In 1774, Ben Franklin published an open letter to British Prime Minister Lord North in the British newspaper, The Public Advertiser.  A tongue-in-cheek, comical letter in which Franklin suggested that the British impose martial law upon the colonies, Franklin implied that the British view these “Yankee Doodles” as inferior, stating that “one born in Britain is equal to 20 Americans.”  Ironically, the letter proved to be prophetic...the following Month, Lord North did in fact impose martial law on Massachusetts with the passage of the Massachusetts Government Act!

In 1792, President George Washington exercised the very first presidential veto, a veto of a bill that introduced a plan to divide the seats in the House of Representatives and increasing the number of seats for northern states.  He claimed that the plan was unconstitutional because it would have introduced a number of reps that was greater than that dictated by the Constitution.  Instead of overriding Washington’s veto with a two-thirds vote, Congress threw out the original bill and instituted a new one that distributed representatives at the ration of one for every 33,000 people in the respective states.

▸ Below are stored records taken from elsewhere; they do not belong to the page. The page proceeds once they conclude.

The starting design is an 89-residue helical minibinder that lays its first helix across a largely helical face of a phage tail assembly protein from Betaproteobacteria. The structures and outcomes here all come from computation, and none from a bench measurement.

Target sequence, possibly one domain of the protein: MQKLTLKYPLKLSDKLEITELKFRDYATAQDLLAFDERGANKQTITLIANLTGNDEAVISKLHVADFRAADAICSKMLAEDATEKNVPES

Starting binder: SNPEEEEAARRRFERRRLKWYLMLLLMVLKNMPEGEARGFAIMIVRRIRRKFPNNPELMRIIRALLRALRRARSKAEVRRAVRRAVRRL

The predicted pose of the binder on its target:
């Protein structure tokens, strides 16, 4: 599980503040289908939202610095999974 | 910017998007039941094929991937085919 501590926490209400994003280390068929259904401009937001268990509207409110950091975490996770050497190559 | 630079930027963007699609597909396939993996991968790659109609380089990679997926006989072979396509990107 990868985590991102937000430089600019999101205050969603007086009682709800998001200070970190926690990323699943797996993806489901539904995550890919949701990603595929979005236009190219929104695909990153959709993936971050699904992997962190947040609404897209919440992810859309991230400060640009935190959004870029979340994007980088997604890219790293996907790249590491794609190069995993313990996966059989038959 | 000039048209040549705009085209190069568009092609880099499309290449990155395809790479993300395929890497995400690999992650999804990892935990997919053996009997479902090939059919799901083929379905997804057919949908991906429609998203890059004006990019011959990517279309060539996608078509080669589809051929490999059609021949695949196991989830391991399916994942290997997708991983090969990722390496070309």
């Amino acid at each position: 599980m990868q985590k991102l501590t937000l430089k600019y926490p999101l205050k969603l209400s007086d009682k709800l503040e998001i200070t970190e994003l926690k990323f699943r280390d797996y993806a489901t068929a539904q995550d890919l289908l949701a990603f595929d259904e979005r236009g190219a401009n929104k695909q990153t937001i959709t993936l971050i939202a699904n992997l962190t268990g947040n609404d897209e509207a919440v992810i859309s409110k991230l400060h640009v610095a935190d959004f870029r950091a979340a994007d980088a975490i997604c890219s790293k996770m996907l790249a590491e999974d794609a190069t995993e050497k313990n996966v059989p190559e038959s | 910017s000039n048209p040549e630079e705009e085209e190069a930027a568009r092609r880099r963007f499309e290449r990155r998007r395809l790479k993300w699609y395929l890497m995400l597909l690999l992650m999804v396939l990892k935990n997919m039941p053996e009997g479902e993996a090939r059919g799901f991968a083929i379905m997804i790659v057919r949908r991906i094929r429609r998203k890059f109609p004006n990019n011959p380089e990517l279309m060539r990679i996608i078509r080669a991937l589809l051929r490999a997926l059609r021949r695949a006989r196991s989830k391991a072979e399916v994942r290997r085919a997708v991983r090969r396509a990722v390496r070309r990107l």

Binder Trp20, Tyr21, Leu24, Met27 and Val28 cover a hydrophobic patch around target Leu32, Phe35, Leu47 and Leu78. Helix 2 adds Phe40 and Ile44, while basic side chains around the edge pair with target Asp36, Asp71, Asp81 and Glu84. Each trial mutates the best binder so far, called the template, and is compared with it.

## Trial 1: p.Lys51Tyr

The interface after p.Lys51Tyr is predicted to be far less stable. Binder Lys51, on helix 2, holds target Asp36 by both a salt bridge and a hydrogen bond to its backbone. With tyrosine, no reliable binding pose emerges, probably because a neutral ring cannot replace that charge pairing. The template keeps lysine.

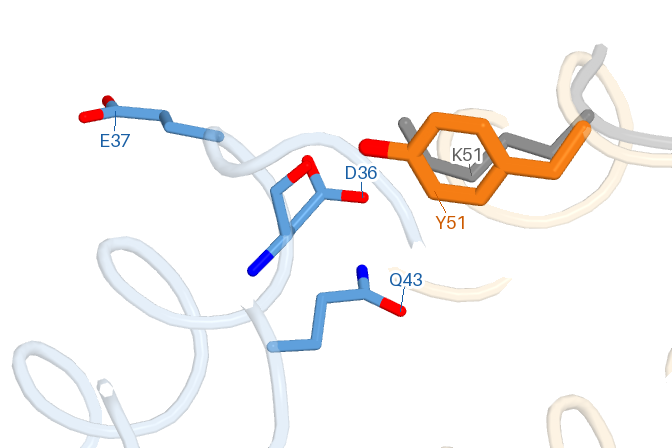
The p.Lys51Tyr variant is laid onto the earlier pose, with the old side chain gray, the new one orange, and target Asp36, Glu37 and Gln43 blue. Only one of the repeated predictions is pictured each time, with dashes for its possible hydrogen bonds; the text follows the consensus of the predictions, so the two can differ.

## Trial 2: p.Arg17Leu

And in 1862, Union forces established siege lines against the Confederacy in what was known as the Siege of Yorktown.  General George McClelland sailed his massive Union Army down the Chesapeake toward the Confederate capital, Richmond, Virginia. His strategy was to cause the Confederates angst as they would be forced to gather scattered forces from around the James Peninsula.  He was met with resistance at Yorktown, with about 11,000 troops under General John B. Magruder.  Magruder, who was outnumbered by McClelland’s vast army, came up with a clever scheme to paint logs black, giving them the appearance of numerous artillery pieces, and ordered his troops to march back and forth around the logs to further enhance the illusion.  Magruder’s performance worked, convincing McClelland that it would be too dangerous to make a frontal assault.  Instead, McClelland opted to lay siege, surrounding Yorktown.

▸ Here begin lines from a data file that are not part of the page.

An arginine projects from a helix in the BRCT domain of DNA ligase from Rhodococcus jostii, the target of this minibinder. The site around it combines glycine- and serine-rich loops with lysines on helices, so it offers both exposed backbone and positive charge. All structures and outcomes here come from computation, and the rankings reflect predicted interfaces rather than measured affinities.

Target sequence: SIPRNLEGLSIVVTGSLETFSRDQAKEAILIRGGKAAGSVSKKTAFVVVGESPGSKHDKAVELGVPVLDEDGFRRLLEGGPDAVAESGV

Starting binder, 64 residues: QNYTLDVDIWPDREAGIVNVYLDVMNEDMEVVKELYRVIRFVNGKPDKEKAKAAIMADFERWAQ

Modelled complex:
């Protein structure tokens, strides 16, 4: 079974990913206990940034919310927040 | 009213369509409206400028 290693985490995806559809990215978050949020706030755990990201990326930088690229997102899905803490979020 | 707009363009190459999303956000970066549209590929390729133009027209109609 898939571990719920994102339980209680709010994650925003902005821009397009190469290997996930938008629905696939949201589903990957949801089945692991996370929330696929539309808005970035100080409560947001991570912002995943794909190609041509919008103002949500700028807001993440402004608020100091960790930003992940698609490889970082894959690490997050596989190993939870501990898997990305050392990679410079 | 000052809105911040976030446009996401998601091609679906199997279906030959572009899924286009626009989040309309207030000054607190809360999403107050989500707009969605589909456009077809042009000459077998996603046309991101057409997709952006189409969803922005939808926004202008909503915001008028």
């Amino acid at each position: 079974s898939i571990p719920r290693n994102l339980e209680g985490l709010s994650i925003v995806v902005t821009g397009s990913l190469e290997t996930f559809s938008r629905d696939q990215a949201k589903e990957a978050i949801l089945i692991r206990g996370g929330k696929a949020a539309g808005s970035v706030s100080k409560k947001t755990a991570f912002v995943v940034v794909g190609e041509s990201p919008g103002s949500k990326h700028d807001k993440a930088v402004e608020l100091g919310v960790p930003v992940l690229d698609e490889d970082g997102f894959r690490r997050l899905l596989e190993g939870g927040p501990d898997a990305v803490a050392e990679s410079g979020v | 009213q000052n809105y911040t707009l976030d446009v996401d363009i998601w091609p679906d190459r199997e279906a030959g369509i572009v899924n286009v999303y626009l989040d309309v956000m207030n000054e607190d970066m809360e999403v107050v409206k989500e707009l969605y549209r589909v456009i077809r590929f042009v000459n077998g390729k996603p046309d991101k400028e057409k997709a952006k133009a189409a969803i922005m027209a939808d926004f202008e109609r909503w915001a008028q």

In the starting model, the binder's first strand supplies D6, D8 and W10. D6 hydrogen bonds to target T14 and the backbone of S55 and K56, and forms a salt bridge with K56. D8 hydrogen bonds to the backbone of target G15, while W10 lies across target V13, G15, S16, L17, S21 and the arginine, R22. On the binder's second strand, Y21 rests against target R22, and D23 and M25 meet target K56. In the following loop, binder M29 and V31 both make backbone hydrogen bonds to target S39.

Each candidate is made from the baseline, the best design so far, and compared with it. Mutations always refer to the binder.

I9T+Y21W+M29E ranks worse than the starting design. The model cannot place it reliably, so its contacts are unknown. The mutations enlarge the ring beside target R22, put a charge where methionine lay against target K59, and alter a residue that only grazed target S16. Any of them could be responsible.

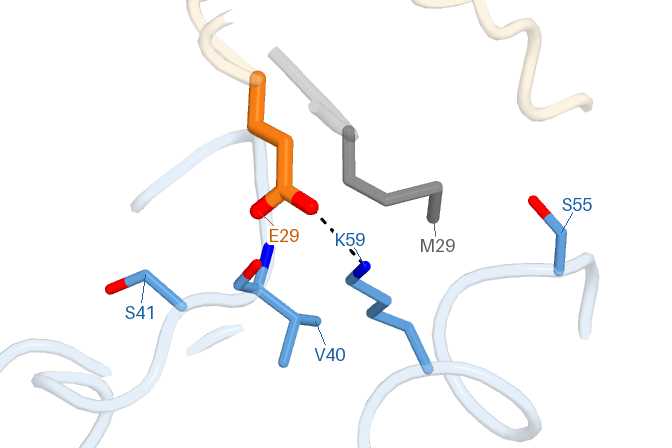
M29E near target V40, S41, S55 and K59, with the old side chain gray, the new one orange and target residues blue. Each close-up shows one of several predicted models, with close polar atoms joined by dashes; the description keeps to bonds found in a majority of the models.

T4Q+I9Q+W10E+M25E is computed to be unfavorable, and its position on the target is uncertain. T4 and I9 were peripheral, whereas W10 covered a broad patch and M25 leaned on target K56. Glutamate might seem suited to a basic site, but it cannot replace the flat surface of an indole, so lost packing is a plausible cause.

And in 1951, at the height of the “red scare,” Julius and Ethel Rosenberge were sentenced to death one week after the couple was found guilty of conspiring to provide atomic secrets to the Soviet Union.  The couple was accused of convincing Ethel’s brother, David Greenglass, to provide Philadelphia chemist, Harry Gold with atomic secrets.  Harry Gold was an accomplice of Klaus Fuchs, a German-born U.S. scientist who earlier confessed to passing classified information about America’s atomic program to the Soviets.  During the trial in which Greenglass testified against the couple, the Rosenbergs maintained their innocence.  Despite appeals and pleas for executive clemency, the Rosenbergs became the first U.S. civilians to be given the death penalty in an espionage trial.  The couple was executed by electrocution on June 19, 1953.